Processes scheduled with SCHED_OTHER must be assigned the
static priority 0, processes scheduled under SCHED_FIFO or
SCHED_RR can have a static priority in the range 1 to 99.
Only processes with superuser privileges can get a static
priority higher than 0 and can therefore be scheduled
under SCHED_FIFO or SCHED_RR. The system calls
sched_get_priority_min and sched_get_priority_max can be
used to to find out the valid priority range for a
scheduling policy in a portable way on all POSIX.1b
conforming systems.
All scheduling is preemptive: If a process with a higher
static priority gets ready to run, the current process
will be preempted and returned into its wait list. The
scheduling policy only determines the ordering within the
list of runnable processes with equal static priority.
SCHED_FIFO: First In-First out scheduling
SCHED_FIFO can only be used with static priorities higher
than 0, that means that when a SCHED_FIFO processes
becomes runnable, it will always preempt immediately any
currently running normal SCHED_OTHER process. SCHED_FIFO
is a simple scheduling algorithm without time slicing. For
processes scheduled under the SCHED_FIFO policy, the
following rules are applied: A SCHED_FIFO process that has
been preempted by another process of higher priority will
stay at the head of the list for its priority and will
resume execution as soon as all processes of higher
priority are blocked again. When a SCHED_FIFO process
becomes runnable, it will be inserted at the end of the
list for its priority. A call to sched_setscheduler or
sched_setparam will put the SCHED_FIFO process identified
by pid at the end of the list if it was runnable. A
process calling sched_yield will be put at the end of the
list. No other events will move a process scheduled under
the SCHED_FIFO policy in the wait list of runnable
processes with equal static priority. A SCHED_FIFO process
runs until either it is blocked by an I/O request, it is
preempted by a higher priority process, or it calls
sched_yield.
SCHED_RR: Round Robin scheduling
SCHED_RR is a simple enhancement of SCHED_FIFO. Everything
described above for SCHED_FIFO also applies to SCHED_RR,
except that each process is only allowed to run for a
maximum time quantum. If a SCHED_RR process has been
running for a time period equal to or longer than the time
quantum, it will be put at the end of the list for its
priority. A SCHED_RR process that has been preempted by a
higher priority process and subsequently resumes execution
as a running process will complete the unexpired portion
of its round robin time quantum. The length of the time
quantum can be retrieved by sched_rr_get_interval.
SCHED_OTHER: Default Linux time-sharing scheduling
SCHED_OTHER can only be used at static priority 0.

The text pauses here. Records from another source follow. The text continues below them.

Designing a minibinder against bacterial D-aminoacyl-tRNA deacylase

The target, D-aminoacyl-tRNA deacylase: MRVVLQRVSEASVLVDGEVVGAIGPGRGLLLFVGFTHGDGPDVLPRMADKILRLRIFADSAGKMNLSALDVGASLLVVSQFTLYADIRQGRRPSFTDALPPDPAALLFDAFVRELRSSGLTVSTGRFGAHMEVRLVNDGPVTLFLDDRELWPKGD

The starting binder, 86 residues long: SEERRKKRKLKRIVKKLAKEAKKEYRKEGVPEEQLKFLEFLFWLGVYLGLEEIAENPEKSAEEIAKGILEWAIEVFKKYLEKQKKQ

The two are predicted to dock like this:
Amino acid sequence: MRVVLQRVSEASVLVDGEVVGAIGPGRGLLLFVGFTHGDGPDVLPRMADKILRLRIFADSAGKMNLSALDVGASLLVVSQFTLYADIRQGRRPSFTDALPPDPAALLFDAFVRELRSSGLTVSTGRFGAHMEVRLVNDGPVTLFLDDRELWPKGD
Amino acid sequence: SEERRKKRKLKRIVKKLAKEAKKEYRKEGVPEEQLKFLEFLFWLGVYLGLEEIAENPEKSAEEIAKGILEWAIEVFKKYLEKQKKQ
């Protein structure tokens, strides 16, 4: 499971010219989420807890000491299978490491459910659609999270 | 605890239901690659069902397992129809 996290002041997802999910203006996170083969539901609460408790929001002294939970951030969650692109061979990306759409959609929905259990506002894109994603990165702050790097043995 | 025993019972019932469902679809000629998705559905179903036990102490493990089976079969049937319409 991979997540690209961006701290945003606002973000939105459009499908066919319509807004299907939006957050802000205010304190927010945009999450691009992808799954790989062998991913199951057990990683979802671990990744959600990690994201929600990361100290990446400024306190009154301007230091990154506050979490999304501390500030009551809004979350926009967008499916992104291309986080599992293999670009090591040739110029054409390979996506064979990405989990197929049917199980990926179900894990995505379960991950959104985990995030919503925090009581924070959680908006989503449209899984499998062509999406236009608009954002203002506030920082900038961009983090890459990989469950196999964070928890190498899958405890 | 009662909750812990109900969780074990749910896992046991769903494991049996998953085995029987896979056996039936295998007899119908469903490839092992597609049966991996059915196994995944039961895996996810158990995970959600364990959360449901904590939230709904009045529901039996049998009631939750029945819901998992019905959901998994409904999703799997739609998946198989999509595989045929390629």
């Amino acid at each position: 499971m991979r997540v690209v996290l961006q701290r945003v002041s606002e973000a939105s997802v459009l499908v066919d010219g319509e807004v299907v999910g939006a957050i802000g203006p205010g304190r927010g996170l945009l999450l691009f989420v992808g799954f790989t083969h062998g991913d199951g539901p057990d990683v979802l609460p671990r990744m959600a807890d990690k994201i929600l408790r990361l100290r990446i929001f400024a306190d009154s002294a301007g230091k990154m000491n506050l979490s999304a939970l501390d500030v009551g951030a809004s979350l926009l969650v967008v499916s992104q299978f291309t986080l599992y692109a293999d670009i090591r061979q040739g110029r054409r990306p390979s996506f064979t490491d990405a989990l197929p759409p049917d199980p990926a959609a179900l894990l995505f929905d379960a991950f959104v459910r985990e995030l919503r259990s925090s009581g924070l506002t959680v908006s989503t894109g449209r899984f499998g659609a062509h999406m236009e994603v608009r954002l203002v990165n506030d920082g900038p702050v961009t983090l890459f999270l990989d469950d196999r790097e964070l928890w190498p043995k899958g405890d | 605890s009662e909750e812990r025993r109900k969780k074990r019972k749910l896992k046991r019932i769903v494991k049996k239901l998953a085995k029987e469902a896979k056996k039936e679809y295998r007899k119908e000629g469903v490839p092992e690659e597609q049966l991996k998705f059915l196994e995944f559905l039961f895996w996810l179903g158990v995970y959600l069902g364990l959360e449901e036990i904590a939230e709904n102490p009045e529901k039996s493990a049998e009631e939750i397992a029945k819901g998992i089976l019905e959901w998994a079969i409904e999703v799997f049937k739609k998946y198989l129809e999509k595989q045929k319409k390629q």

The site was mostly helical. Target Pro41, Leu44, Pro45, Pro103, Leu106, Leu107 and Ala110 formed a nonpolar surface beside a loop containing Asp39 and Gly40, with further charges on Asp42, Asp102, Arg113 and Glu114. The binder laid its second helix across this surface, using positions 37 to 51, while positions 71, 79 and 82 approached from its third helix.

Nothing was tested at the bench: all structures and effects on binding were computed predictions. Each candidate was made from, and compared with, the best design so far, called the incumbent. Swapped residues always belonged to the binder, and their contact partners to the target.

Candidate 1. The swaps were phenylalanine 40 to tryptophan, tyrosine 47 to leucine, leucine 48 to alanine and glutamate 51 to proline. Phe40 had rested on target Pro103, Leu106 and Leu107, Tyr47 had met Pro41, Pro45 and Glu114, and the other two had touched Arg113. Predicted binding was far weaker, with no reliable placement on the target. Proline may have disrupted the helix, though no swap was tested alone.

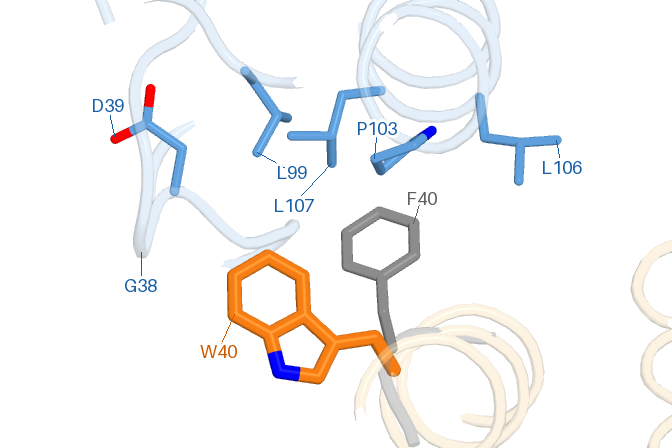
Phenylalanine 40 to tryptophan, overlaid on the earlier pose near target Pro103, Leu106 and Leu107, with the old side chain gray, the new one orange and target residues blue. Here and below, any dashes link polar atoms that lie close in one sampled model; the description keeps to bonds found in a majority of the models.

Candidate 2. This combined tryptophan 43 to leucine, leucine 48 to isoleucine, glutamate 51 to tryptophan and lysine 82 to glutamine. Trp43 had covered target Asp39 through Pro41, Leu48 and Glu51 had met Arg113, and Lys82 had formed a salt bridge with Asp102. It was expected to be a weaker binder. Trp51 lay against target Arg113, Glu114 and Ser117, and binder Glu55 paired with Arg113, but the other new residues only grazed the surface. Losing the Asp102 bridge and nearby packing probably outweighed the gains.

SCHED_OTHER is the standard Linux time-sharing scheduler
that is intended for all processes that do not require
special static priority real-time mechanisms. The process
to run is chosen from the static priority 0 list based on
a dynamic priority that is determined only inside this
list. The dynamic priority is based on the nice level (set
by the nice or setpriority system call) and increased for
each time quantum the process is ready to run, but denied
to run by the scheduler. This ensures fair progress among
all SCHED_OTHER processes.
Response time
A blocked high priority process waiting for the I/O has a
certain response time before it is scheduled again. The
device driver writer can greatly reduce this response time
by using a "slow interrupt" interrupt handler as described
in request_irq(9).
Miscellaneous
Child processes inherit the scheduling algorithm and
parameters across a fork.
Memory locking is usually needed for real-time processes
to avoid paging delays, this can be done with mlock or
mlockall.
As a non-blocking end-less loop in a process scheduled
under SCHED_FIFO or SCHED_RR will block all processes with
lower priority forever, a software developer should always
keep available on the console a shell scheduled under a
higher static priority than the tested application. This
will allow an emergency kill of tested real-time
applications that do not block or terminate as expected.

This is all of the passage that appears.